## Problem statement:
Take each line in the entries below that holds "transporter" and show it.

[Collected data entries]
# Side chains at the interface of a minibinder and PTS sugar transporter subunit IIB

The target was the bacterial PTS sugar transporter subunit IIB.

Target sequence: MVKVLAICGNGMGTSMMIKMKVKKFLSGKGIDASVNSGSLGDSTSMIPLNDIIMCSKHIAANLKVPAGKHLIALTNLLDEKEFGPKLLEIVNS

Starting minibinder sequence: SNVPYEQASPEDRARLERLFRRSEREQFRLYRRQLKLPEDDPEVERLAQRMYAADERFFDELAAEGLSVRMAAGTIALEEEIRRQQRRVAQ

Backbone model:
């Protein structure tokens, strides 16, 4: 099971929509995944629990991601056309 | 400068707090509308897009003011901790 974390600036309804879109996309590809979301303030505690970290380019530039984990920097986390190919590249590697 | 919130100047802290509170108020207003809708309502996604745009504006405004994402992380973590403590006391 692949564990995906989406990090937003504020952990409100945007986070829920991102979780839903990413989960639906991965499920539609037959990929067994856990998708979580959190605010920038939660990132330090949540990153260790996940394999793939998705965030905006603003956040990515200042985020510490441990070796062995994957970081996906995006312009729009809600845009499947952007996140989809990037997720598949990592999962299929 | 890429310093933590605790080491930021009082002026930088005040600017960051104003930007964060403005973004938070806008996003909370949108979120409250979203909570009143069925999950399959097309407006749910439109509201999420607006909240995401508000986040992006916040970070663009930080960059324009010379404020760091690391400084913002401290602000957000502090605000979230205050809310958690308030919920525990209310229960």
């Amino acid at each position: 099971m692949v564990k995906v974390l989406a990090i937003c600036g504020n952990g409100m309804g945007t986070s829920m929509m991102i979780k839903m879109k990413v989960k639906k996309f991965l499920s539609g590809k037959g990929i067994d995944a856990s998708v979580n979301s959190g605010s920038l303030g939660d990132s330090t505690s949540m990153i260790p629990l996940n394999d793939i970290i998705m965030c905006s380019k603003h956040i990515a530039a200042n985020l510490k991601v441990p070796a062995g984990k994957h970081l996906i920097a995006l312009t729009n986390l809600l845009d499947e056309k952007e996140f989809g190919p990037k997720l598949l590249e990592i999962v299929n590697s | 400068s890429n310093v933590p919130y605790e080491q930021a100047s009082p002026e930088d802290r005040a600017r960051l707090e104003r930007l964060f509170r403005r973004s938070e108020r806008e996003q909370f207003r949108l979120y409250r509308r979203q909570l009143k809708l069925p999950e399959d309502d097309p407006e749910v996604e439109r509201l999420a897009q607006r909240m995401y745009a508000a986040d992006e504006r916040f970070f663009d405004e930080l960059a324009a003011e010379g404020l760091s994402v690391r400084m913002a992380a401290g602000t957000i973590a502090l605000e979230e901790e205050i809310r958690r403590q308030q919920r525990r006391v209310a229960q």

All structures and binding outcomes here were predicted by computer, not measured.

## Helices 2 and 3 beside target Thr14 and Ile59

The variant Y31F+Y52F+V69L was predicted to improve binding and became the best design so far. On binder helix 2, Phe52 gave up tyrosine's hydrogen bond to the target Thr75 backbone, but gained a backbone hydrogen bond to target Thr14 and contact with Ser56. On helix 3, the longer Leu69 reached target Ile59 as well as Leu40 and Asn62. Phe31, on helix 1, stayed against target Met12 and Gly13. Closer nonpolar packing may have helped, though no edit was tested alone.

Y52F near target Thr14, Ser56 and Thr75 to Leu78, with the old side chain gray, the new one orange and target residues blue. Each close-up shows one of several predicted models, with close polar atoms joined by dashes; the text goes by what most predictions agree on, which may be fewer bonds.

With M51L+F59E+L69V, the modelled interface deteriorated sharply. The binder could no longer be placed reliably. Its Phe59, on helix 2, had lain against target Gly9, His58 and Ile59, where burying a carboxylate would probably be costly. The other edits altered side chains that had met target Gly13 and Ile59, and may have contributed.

## Exercise output:
# Side chains at the interface of a minibinder and PTS sugar transporter subunit IIB
The target was the bacterial PTS sugar transporter subunit IIB.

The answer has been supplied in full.